=== TASK ===
Your copy of the listing should match it exactly, only without pictures.

(Beginning of PROVIDED INFORMATION)

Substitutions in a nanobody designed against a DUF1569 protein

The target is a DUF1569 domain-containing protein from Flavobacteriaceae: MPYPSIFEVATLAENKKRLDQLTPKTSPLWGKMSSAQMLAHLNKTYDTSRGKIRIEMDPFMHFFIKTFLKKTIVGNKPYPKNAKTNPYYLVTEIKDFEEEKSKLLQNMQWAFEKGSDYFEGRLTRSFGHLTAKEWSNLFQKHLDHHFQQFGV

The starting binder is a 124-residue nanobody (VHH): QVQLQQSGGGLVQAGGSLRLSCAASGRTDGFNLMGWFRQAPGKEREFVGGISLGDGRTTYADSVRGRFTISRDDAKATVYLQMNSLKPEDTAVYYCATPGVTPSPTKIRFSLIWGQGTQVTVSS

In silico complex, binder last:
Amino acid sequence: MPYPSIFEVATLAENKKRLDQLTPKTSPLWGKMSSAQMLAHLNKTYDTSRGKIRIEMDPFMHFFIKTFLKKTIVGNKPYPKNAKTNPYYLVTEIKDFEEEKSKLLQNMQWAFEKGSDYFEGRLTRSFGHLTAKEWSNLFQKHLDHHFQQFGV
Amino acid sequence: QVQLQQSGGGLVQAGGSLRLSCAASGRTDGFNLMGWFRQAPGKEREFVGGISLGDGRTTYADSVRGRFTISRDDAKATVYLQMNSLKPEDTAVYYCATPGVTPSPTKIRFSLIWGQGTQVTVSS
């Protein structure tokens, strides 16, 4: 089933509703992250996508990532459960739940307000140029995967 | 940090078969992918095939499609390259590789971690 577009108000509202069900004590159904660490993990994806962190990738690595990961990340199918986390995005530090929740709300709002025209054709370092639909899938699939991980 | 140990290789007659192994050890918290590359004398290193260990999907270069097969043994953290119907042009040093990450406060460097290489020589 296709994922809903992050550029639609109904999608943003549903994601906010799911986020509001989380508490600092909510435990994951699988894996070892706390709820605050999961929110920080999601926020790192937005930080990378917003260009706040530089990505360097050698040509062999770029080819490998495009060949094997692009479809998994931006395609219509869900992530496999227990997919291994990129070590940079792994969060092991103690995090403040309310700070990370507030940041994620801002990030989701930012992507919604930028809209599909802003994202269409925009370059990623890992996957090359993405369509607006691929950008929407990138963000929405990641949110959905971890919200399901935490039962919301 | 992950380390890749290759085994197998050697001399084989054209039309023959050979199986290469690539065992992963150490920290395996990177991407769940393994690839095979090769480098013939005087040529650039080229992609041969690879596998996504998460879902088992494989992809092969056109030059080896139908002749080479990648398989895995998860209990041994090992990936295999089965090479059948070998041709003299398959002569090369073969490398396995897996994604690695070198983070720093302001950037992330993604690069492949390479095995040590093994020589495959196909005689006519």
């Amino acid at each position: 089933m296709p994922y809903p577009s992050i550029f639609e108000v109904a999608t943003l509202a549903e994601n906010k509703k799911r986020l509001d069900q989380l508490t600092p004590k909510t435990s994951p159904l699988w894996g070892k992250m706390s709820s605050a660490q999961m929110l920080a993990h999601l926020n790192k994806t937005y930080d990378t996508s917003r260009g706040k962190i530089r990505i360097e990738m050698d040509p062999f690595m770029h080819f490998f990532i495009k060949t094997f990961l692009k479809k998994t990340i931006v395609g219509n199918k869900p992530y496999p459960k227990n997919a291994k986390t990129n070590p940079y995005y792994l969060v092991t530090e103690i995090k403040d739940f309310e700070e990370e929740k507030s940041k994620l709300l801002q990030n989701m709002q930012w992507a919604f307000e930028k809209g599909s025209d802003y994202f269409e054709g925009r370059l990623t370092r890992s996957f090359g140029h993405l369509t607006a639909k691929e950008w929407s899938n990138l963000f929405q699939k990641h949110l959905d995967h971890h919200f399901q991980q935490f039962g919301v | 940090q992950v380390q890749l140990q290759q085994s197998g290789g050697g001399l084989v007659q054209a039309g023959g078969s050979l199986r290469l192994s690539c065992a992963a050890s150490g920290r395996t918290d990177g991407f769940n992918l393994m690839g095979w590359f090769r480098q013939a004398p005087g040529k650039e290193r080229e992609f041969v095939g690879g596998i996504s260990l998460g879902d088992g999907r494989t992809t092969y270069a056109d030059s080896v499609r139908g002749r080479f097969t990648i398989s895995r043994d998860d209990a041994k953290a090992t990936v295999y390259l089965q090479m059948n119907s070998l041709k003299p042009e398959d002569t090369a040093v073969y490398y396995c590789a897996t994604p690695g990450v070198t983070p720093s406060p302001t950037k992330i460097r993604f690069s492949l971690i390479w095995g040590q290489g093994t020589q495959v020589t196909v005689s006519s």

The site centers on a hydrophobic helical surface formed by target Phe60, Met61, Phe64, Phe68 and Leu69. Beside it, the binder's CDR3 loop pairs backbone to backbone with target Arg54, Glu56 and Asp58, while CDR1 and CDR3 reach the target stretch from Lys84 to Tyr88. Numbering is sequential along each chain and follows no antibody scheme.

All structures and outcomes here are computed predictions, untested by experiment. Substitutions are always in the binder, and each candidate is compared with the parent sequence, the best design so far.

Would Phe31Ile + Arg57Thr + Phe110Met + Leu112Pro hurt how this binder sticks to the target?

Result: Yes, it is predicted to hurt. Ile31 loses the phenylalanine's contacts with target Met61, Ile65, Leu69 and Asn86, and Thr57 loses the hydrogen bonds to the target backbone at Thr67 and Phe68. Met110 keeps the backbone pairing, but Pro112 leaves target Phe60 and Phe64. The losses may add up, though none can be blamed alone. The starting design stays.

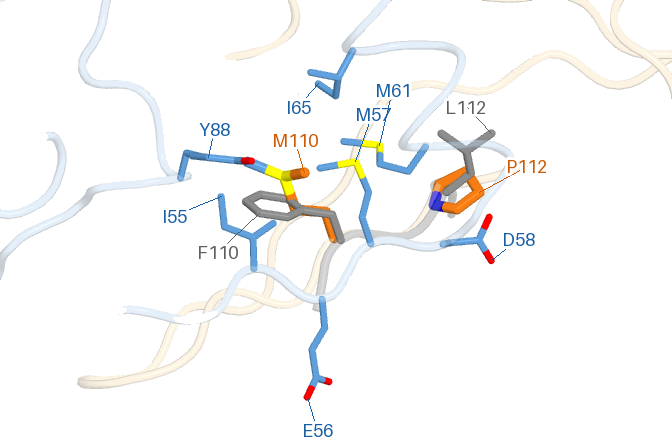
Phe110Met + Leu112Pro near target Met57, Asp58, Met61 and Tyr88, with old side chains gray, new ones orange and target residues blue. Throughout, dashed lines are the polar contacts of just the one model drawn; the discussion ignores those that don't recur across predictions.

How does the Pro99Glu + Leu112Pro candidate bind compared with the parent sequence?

(End of PROVIDED INFORMATION)

=== PROBLEM SOLUTION ===
Substitutions in a nanobody designed against a DUF1569 protein

The target is a DUF1569 domain-containing protein from Flavobacteriaceae: MPYPSIFEVATLAENKKRLDQLTPKTSPLWGKMSSAQMLAHLNKTYDTSRGKIRIEMDPFMHFFIKTFLKKTIVGNKPYPKNAKTNPYYLVTEIKDFEEEKSKLLQNMQWAFEKGSDYFEGRLTRSFGHLTAKEWSNLFQKHLDHHFQQFGV

The starting binder is a 124-residue nanobody (VHH): QVQLQQSGGGLVQAGGSLRLSCAASGRTDGFNLMGWFRQAPGKEREFVGGISLGDGRTTYADSVRGRFTISRDDAKATVYLQMNSLKPEDTAVYYCATPGVTPSPTKIRFSLIWGQGTQVTVSS

In silico complex, binder last:
Amino acid sequence: MPYPSIFEVATLAENKKRLDQLTPKTSPLWGKMSSAQMLAHLNKTYDTSRGKIRIEMDPFMHFFIKTFLKKTIVGNKPYPKNAKTNPYYLVTEIKDFEEEKSKLLQNMQWAFEKGSDYFEGRLTRSFGHLTAKEWSNLFQKHLDHHFQQFGV
Amino acid sequence: QVQLQQSGGGLVQAGGSLRLSCAASGRTDGFNLMGWFRQAPGKEREFVGGISLGDGRTTYADSVRGRFTISRDDAKATVYLQMNSLKPEDTAVYYCATPGVTPSPTKIRFSLIWGQGTQVTVSS
């Protein structure tokens, strides 16, 4: 089933509703992250996508990532459960739940307000140029995967 | 940090078969992918095939499609390259590789971690 577009108000509202069900004590159904660490993990994806962190990738690595990961990340199918986390995005530090929740709300709002025209054709370092639909899938699939991980 | 140990290789007659192994050890918290590359004398290193260990999907270069097969043994953290119907042009040093990450406060460097290489020589 296709994922809903992050550029639609109904999608943003549903994601906010799911986020509001989380508490600092909510435990994951699988894996070892706390709820605050999961929110920080999601926020790192937005930080990378917003260009706040530089990505360097050698040509062999770029080819490998495009060949094997692009479809998994931006395609219509869900992530496999227990997919291994990129070590940079792994969060092991103690995090403040309310700070990370507030940041994620801002990030989701930012992507919604930028809209599909802003994202269409925009370059990623890992996957090359993405369509607006691929950008929407990138963000929405990641949110959905971890919200399901935490039962919301 | 992950380390890749290759085994197998050697001399084989054209039309023959050979199986290469690539065992992963150490920290395996990177991407769940393994690839095979090769480098013939005087040529650039080229992609041969690879596998996504998460879902088992494989992809092969056109030059080896139908002749080479990648398989895995998860209990041994090992990936295999089965090479059948070998041709003299398959002569090369073969490398396995897996994604690695070198983070720093302001950037992330993604690069492949390479095995040590093994020589495959196909005689006519």
């Amino acid at each position: 089933m296709p994922y809903p577009s992050i550029f639609e108000v109904a999608t943003l509202a549903e994601n906010k509703k799911r986020l509001d069900q989380l508490t600092p004590k909510t435990s994951p159904l699988w894996g070892k992250m706390s709820s605050a660490q999961m929110l920080a993990h999601l926020n790192k994806t937005y930080d990378t996508s917003r260009g706040k962190i530089r990505i360097e990738m050698d040509p062999f690595m770029h080819f490998f990532i495009k060949t094997f990961l692009k479809k998994t990340i931006v395609g219509n199918k869900p992530y496999p459960k227990n997919a291994k986390t990129n070590p940079y995005y792994l969060v092991t530090e103690i995090k403040d739940f309310e700070e990370e929740k507030s940041k994620l709300l801002q990030n989701m709002q930012w992507a919604f307000e930028k809209g599909s025209d802003y994202f269409e054709g925009r370059l990623t370092r890992s996957f090359g140029h993405l369509t607006a639909k691929e950008w929407s899938n990138l963000f929405q699939k990641h949110l959905d995967h971890h919200f399901q991980q935490f039962g919301v | 940090q992950v380390q890749l140990q290759q085994s197998g290789g050697g001399l084989v007659q054209a039309g023959g078969s050979l199986r290469l192994s690539c065992a992963a050890s150490g920290r395996t918290d990177g991407f769940n992918l393994m690839g095979w590359f090769r480098q013939a004398p005087g040529k650039e290193r080229e992609f041969v095939g690879g596998i996504s260990l998460g879902d088992g999907r494989t992809t092969y270069a056109d030059s080896v499609r139908g002749r080479f097969t990648i398989s895995r043994d998860d209990a041994k953290a090992t990936v295999y390259l089965q090479m059948n119907s070998l041709k003299p042009e398959d002569t090369a040093v073969y490398y396995c590789a897996t994604p690695g990450v070198t983070p720093s406060p302001t950037k992330i460097r993604f690069s492949l971690i390479w095995g040590q290489g093994t020589q495959v020589t196909v005689s006519s």

The site centers on a hydrophobic helical surface formed by target Phe60, Met61, Phe64, Phe68 and Leu69. Beside it, the binder's CDR3 loop pairs backbone to backbone with target Arg54, Glu56 and Asp58, while CDR1 and CDR3 reach the target stretch from Lys84 to Tyr88. Numbering is sequential along each chain and follows no antibody scheme.

All structures and outcomes here are computed predictions, untested by experiment. Substitutions are always in the binder, and each candidate is compared with the parent sequence, the best design so far.

Would Phe31Ile + Arg57Thr + Phe110Met + Leu112Pro hurt how this binder sticks to the target?

Result: Yes, it is predicted to hurt. Ile31 loses the phenylalanine's contacts with target Met61, Ile65, Leu69 and Asn86, and Thr57 loses the hydrogen bonds to the target backbone at Thr67 and Phe68. Met110 keeps the backbone pairing, but Pro112 leaves target Phe60 and Phe64. The losses may add up, though none can be blamed alone. The starting design stays.

Phe110Met + Leu112Pro near target Met57, Asp58, Met61 and Tyr88, with old side chains gray, new ones orange and target residues blue. Throughout, dashed lines are the polar contacts of just the one model drawn; the discussion ignores those that don't recur across predictions.

How does the Pro99Glu + Leu112Pro candidate bind compared with the parent sequence?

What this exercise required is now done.